Akhirnya Ahmad Dhani mau mengutarakan alasannya mengapa meneriaki Ferdy Sambo ketika membawakan lagu Distorsi.
"Jadi begini itu harusnya kan 'merdeka' kalau di oroginal songnya kan. 'Jayalah negeri ini jayalah negeri ini merdeka..'.Biasanya begitu," jelas Ahmad Dhani, ditemui di Pondok Indah, Rabu (12/10/2022).
Oleh karena itu, Ahmad Dhani berinisiatif untuk merubah kata ‘merdeka’ dalam lagu Distorsi menjadi ‘Ferdy Sambo’.
![Foto Ahmad Dhani bersama bandnya konser di panggung Lake Stage, Synchronize Fest 2022. [Instagram/@ahmaddhaniofficial]](https://media.suara.com/suara-partners/tasikmalaya/thumbs/1200x675/2022/10/12/1-foto-ahmad-dhani-bersama-bandnya-konser-di-panggung-lake-stage-synchronize-fest-2022.jpg)

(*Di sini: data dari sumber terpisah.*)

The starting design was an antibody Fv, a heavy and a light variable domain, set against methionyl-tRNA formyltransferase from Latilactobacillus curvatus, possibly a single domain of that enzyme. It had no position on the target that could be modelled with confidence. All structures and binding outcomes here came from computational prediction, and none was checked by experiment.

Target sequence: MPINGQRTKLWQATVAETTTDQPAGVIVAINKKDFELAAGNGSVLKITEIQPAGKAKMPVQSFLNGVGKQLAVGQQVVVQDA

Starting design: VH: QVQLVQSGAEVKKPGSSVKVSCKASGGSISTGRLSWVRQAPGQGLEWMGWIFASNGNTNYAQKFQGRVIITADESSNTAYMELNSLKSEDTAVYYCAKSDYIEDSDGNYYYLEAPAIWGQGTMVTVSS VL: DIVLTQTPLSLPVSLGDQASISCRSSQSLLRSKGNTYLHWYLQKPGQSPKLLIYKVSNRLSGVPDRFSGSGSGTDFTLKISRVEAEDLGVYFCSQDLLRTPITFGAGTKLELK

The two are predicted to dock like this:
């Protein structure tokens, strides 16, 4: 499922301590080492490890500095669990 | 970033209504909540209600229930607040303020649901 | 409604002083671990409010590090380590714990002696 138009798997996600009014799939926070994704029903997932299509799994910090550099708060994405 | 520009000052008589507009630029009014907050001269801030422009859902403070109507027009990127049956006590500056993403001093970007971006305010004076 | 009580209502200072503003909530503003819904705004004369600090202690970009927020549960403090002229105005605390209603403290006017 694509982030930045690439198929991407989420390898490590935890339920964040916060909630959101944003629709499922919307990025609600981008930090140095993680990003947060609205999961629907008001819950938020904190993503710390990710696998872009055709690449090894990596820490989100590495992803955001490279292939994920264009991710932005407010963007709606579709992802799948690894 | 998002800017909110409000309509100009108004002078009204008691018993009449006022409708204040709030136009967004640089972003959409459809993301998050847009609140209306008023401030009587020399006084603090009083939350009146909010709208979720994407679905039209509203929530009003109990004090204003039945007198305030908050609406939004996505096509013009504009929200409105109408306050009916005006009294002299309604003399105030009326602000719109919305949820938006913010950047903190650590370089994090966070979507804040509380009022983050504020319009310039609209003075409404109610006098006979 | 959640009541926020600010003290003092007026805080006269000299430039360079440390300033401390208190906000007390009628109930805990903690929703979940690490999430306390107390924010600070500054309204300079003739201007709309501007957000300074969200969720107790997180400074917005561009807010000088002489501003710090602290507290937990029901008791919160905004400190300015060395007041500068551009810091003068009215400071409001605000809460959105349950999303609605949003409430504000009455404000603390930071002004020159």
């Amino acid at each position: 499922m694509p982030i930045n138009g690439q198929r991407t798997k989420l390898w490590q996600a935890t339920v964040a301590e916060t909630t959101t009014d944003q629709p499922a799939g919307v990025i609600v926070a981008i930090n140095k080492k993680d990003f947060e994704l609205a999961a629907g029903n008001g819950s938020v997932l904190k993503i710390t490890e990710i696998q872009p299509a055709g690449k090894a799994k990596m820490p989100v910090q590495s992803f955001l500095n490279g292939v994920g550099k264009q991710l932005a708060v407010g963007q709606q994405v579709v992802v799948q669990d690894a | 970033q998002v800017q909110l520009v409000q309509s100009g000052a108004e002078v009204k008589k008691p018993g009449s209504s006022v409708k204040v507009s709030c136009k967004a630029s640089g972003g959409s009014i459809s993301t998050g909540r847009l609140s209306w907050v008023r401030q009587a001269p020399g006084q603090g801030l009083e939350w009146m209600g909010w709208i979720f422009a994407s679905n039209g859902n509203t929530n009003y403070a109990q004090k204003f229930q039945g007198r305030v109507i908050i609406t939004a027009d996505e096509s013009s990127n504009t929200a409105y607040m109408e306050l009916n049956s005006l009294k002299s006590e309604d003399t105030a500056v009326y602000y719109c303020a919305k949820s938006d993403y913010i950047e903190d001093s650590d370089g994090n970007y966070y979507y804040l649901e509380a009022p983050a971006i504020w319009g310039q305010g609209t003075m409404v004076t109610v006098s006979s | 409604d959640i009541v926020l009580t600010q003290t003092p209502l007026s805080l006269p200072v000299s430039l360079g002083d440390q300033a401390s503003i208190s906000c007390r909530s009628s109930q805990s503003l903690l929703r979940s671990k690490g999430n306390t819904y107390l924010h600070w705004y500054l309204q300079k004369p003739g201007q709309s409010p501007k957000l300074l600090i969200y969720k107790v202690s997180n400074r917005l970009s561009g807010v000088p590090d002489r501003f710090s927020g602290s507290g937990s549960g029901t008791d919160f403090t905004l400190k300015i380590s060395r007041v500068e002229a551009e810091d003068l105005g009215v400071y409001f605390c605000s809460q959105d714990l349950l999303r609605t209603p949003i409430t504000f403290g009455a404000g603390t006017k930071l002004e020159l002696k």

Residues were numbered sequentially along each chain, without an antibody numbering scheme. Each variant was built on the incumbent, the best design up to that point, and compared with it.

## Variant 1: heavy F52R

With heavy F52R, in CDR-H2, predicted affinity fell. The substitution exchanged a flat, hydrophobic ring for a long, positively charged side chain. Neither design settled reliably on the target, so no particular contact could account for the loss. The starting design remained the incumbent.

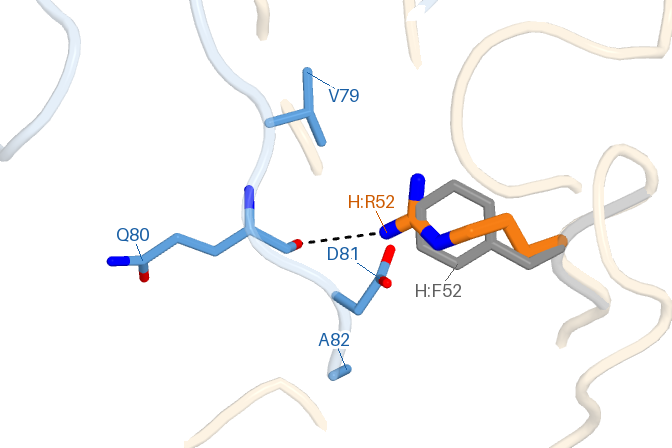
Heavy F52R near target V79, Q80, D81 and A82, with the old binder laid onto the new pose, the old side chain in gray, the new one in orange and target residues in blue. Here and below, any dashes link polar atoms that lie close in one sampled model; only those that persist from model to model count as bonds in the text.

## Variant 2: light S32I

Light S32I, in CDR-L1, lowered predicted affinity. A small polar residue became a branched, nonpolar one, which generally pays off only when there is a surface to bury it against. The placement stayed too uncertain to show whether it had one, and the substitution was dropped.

Tak hanya itu, suami dari penyanyi Mulan Jameela ini juga meminta kepada pihak yang berwenang untuk membuatkan sebuah monumen Ferdy Sambo.
"Menurut saya, Ferdy Sambo adalah sebuah monumen yang tidak bisa dilupakan," ucap Ahmad Dhani, dikutip dari Suara.com, Rabu (12/10/2022).

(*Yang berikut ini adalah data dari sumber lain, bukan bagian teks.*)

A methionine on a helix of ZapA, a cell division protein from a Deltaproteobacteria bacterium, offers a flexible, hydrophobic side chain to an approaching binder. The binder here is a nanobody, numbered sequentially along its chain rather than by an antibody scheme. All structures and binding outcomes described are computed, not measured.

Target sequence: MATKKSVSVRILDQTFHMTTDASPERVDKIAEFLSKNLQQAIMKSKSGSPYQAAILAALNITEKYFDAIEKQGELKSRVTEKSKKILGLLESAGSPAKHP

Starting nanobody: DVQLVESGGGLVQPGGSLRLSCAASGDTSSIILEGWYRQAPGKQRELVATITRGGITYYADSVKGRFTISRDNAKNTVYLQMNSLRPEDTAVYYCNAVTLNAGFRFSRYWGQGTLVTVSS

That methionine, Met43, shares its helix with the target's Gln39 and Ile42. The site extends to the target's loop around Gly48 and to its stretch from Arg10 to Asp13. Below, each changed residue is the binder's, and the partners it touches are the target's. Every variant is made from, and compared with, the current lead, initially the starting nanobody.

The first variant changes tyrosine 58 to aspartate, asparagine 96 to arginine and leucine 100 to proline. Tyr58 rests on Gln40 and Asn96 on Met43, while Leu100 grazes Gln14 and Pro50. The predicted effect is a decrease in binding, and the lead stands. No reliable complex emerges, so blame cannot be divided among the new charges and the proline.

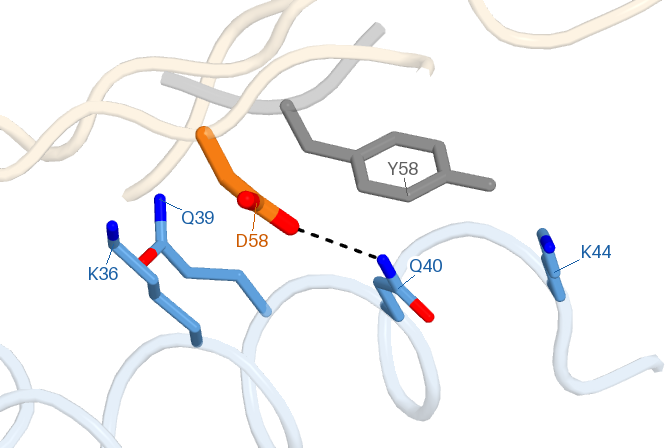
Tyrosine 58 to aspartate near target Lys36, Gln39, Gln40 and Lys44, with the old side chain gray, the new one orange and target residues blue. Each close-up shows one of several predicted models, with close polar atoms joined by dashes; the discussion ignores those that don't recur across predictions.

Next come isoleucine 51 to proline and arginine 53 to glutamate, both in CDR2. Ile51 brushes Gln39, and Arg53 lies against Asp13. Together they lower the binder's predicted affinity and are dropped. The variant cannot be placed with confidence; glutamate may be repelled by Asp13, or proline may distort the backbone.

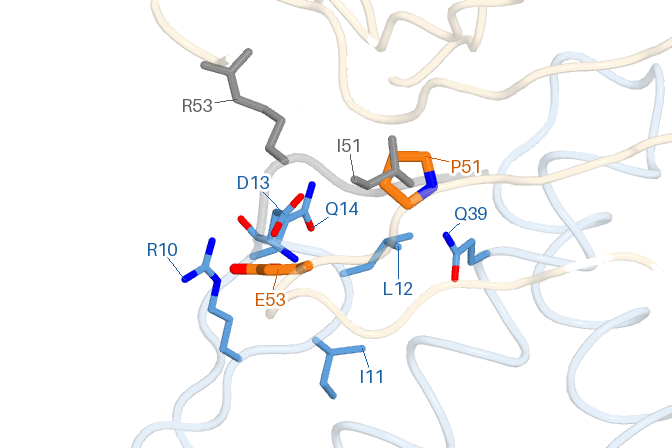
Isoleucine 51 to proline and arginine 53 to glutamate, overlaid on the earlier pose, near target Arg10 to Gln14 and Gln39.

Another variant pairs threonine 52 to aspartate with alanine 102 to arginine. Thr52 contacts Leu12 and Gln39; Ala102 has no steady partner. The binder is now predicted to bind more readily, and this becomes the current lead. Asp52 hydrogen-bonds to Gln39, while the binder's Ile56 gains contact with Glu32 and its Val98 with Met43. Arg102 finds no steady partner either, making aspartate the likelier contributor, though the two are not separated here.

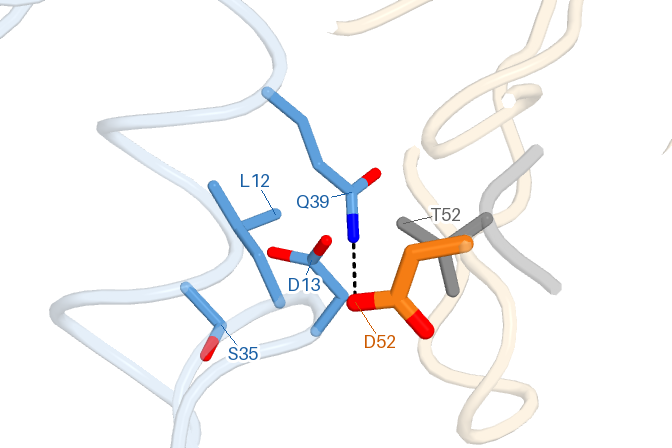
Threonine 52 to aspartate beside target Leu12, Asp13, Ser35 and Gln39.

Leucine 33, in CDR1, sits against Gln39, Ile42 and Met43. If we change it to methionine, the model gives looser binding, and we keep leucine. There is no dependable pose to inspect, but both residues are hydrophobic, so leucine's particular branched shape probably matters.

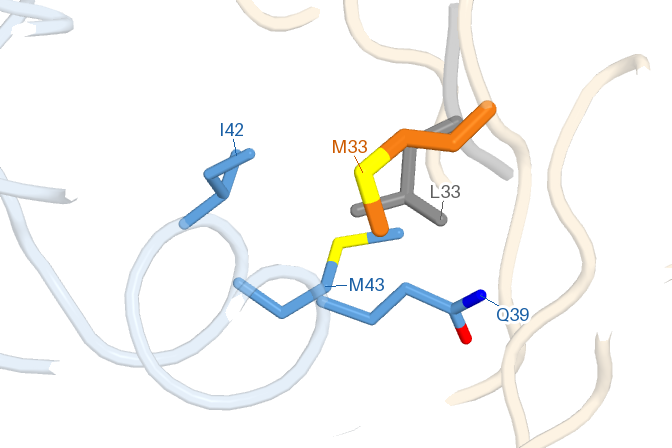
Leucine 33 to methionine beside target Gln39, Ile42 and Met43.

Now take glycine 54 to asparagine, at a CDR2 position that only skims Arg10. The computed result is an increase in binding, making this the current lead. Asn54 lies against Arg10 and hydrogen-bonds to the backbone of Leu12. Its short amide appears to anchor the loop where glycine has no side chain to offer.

Hal ini karena ia berpandangan bahwa kelakuan Ferdy Sambo menorehkan sejarah buruk bagi institusi Polri.
Maka sewajarnya menurut Ahmad Dhani tindak kejahatan sang mantan jenderal dibuatkan monumen untuk pengingat.
Kemudian ia juga memberikan alasannya terkait usulan atau permintaan pembuatan monumen Ferdy Sambo itu.
"Kenapa Ferdi Sambo? Saya terinspirasi dulu tahun 1990-an di Surabaya kalau ada mobil kecelakaan, hancur, dulu sama pemerintah setempat itu dijadikan monumen, dipajang di tengah jalan supaya orang lihat bahwa ada kejadian," ungkapnya.
Ahmad Dhani memberitahukan jika ide pembuatan monumen tersebut nantinya akan mengingatkan orang-orang akan kasus Ferdy Sambo.
"Jadi supaya orang lihat bahwa pernah ada kejadian seperti itu," kata Ahmad Dhani.
Sebagaimana diketahui, Ferdy Sambo menjadi sorotan banyak publik bahkan hampir seluruh penduduk Indonesia atas kasusnya terkait dugaan pembunuhan berencana yang dilakukan terhadap ajudannya Brigadir Nofriansyah Yosua Hutabarat atau Brigadir J.
Dari hasil pemeriksaan serta pengakuan Bharada E atau Richard Eliezer, Ferdy Sambo memerintahkan dirinya untuk menembak Brigadir J.
Selain Ferdy Sambo, adapun tersangka empat tersangka lainnya yang diduga terlibat dalam kasus pembunuhan Brigadir J, diantaranya Bharada Richard Eliezer, Bripka Ricky Rizal, Kuat Ma’ruf dan Putri Candrawathi.
Kelimanya disangkakan dengan Pasal 340 KUHP subsider Pasal 338 juncto Pasal 55 dan Pasal 56 KUHP dengan ancaman hukuman mati atau seumur hidup.